On Saturday July 8, 2006 members of PASCA and B-PEP held an historic meeting with the Pirates for consideration of the “We Are A Global Fam-il-ee” All Star Proclamation, the proclamation that PASCA is asking the team to adopt. PASCA and B-PEP explained how the conditions in the global apparel industry are beneath the standards of Pittsburgh’s baseball fans. Violations of fundamental human rights and core labor standards, as set out by the International Labor Organization, were covered as well. PASCA and B-PEP reminded the Pirates that Pittsburghers expect that the Pirates will represent the city’s high standards for human rights when dealing with baseball’s role in sweatshops and poverty in the US and around the world. Pittsburgh fans are calling on the Pirates to go to bat for sweatfree baseball by calling on the rest of the league to do the right thing and take a stand for human rights.

At the July 8 meeting, Pirates representatives were joined by an advisor from Major League Baseball Properties (MLBP) who challenged PASCA’s review of factory conditions and boasted about the corporate conduct of MLBP’s licensing partners. The advisor made these assertions despite clear evidence to the contrary.
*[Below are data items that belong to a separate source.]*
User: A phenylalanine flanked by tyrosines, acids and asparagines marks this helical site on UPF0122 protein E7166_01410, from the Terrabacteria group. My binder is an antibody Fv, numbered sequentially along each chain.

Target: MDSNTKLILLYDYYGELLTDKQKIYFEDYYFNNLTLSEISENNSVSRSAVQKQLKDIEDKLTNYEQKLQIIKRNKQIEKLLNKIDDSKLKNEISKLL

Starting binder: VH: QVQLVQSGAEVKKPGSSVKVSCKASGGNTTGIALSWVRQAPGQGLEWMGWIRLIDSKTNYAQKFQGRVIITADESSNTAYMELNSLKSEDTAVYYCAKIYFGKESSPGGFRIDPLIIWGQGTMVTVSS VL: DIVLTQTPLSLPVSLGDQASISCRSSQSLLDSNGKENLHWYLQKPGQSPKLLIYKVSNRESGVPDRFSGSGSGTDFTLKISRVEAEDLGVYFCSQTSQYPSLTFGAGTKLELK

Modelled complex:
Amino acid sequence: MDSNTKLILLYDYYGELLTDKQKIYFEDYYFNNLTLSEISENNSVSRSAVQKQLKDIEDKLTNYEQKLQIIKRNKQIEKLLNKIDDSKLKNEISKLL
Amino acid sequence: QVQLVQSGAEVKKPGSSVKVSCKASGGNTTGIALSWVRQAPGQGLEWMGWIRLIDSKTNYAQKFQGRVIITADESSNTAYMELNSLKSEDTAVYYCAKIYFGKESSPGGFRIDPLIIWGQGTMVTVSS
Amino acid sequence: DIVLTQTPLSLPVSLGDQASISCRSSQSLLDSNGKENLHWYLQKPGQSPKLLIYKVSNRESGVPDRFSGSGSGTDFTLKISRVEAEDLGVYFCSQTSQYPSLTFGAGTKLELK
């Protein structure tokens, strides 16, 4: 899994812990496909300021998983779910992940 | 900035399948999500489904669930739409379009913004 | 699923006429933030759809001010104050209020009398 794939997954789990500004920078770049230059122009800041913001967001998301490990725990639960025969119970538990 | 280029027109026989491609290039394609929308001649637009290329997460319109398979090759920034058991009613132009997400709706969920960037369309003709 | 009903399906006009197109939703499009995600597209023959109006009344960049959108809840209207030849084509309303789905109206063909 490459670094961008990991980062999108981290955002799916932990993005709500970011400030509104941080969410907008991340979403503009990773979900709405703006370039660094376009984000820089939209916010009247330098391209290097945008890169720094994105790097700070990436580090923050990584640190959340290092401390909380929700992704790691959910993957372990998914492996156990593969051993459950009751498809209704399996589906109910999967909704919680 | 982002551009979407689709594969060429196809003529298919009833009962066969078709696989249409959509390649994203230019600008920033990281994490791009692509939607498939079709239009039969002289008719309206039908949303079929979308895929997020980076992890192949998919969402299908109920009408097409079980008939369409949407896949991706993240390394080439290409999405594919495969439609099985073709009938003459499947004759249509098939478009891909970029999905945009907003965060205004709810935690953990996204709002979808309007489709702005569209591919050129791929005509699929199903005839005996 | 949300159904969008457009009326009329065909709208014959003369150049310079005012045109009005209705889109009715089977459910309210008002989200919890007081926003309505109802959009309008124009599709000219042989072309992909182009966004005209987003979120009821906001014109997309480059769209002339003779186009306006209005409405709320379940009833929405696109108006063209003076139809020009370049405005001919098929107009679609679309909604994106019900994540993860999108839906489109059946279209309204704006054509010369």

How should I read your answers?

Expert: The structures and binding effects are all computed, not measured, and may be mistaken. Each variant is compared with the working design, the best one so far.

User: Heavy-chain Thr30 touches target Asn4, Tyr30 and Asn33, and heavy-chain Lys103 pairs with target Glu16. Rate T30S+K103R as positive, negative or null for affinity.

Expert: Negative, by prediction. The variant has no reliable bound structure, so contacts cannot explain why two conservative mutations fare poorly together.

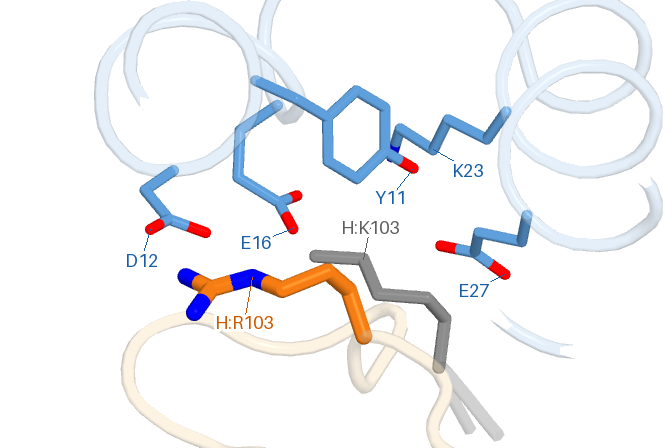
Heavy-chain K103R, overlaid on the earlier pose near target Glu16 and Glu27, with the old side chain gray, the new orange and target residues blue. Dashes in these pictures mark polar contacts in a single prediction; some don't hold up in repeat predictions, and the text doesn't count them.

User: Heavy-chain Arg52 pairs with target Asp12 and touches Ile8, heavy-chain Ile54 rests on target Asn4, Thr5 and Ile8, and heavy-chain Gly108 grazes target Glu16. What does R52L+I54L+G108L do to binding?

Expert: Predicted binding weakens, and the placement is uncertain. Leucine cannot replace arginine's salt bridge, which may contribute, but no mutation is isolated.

A detailed report with examples such as Nike and Reebok, companies that admit pervasive problems throughout their supply chains has been delivered (visit sweatfree.org for detailed documentation of sweatshop conditions). The Workers Rights Consortium, an organization of 158 colleges and universities which requires disclosure of factory locations and factory monitoring independent of manufactures and licensees, has offered its assessment of factory conditions and offered to help follow up an All Star anti-sweatshop proclamation from the Pittsburgh Pirates.

Following today’s City Council meeting PASCA members will be talking to baseball fans about baseball’s sweatshops as fans arrive at PNC Park via the Roberto Clemente Bridge for the All Star Game. “Pittsburghers have every reason to be hopeful that the Pittsburgh Pirates will use the 10 hours between the council hearing and the All Star Game’s opening pitch to decide to represent Pittsburghers in a meaningful way by signing on to a proclamation for baseball to take a stand against sweatshop apparel. This is the way Pittsburghers expect to reflect on the 2006 All Star Game,” said Dennis Brutis, co-founder of PASCA.
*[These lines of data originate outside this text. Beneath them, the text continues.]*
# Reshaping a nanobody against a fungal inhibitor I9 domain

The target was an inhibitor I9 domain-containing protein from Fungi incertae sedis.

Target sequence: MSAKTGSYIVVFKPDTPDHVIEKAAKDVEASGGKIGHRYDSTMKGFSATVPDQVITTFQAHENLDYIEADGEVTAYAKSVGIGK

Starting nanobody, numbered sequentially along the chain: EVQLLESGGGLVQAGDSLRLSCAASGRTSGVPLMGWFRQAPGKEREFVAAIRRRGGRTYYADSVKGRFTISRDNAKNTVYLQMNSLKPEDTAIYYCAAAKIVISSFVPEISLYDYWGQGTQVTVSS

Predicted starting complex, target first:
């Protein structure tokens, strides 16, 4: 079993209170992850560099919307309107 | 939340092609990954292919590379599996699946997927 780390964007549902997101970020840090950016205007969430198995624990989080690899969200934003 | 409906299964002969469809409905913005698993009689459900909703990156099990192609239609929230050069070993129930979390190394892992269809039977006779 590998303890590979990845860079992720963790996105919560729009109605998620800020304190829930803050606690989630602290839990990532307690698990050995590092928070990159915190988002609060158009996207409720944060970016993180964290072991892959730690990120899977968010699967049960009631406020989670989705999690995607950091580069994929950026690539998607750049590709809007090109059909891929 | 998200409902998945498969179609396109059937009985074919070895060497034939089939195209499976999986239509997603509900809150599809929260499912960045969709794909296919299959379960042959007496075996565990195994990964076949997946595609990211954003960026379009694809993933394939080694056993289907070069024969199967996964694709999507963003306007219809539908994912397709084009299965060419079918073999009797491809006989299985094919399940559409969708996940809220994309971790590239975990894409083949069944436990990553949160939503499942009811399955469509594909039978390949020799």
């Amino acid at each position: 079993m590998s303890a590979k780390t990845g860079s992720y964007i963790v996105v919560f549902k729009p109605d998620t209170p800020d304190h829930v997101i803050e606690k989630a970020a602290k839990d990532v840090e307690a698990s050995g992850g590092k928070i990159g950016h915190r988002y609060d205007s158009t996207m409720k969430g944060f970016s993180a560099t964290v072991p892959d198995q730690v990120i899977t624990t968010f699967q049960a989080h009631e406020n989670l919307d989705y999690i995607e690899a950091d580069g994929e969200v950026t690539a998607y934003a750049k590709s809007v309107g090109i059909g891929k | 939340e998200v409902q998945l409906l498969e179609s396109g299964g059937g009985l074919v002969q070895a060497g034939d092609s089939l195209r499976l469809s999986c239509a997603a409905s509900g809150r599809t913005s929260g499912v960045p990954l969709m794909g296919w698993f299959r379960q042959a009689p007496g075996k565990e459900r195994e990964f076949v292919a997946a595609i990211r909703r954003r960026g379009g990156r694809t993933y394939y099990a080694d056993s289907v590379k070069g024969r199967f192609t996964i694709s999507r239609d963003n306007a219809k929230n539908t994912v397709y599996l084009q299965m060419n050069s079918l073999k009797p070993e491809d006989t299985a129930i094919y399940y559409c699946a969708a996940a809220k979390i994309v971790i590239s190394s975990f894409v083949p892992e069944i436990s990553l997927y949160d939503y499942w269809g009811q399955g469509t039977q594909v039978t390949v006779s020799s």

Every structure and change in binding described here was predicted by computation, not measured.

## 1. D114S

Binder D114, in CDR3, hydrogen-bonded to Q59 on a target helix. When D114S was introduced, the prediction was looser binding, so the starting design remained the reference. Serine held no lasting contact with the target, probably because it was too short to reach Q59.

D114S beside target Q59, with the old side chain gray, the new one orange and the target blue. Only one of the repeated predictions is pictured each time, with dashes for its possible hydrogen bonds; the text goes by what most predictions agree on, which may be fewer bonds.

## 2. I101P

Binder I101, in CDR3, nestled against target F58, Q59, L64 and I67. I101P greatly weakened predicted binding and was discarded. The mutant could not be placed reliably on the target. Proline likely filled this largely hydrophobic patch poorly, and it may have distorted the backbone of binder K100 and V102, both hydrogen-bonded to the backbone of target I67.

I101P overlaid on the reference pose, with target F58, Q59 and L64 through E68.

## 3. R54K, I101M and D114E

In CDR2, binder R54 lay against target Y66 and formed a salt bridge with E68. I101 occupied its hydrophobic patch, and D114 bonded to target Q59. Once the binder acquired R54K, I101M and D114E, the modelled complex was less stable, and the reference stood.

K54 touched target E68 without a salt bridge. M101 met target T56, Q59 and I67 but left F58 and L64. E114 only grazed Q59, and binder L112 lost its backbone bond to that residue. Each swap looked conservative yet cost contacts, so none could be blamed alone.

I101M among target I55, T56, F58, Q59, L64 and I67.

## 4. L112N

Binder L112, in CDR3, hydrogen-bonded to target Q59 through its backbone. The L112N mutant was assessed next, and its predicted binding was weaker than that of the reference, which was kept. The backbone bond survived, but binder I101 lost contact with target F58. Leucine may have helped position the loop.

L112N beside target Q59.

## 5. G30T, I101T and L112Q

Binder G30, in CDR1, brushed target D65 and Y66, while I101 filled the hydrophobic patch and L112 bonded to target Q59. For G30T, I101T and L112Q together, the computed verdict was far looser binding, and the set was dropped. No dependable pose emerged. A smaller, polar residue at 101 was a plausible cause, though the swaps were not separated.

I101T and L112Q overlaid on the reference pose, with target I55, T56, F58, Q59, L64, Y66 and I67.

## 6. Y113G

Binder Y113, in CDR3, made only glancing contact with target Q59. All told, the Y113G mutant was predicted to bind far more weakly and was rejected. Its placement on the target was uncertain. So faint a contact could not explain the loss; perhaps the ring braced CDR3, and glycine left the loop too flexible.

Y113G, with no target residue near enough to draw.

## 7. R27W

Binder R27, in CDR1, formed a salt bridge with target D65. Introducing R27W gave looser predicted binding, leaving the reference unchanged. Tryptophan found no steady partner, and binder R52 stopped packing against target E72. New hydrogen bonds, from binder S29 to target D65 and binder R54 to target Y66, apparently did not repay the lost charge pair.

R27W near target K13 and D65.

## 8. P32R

At 4:30 PM on July 11, 2006 PASCA and 2006 Anti Sweatshop All Stars from around the country will gather at Freedom Corner Pittsburgher’s premier Civil Rights monument and the place where the National Garment Workers Federation of Bangladesh delivered testimony about working conditions in factories that produce Pirates apparel on October 16, 2004 and begin a march to Roberto Clemente Bridge. The life and death of Roberto Clemente exemplify the Civil Rights Bridge we are building to the floor of the global sweatshop and the humanity Pittsburghers expects to share with the whole world at the 2006 All Star Game.

At 6:00 PM the Anti Sweatshop Carnival will begin on Roberto Clemente Bridge and around the statues of Roberto Clemente, Willie Stargell, and Honus Wagner. This carnival signifies the beginning of several new initiatives that will extend the Civil Rights of Pittsburghers directly to workers in the global apparel industry and high light factories sewing baseball apparel.

Background

The Pittsburgh Anti Sweatshop Community Alliance is committed to supporting the global apparel industry union organizing drive because the lives and expectations of workers in other parts of the world are directly connected to our own. PASCA is under the umbrella of Azania Heritage International, an organization that celebrates STEVE BIKO DAY each year. PASCA co-founder Celeste Taylor serves on the board of SweatFree Communities whose staff and board members have been critical to the development of campaigns such as this.

The 2006 Anti Sweatshop All Stars include, the United Workers Association of Baltimore, who work at Camden Yards, the Up State NY (Cooperstown) branch of the Industrial Workers of the World, Sonny Scroggins and the Bias Busters of Kansas and Tom Lewandowski of the Fort Wayne Central Labor Council.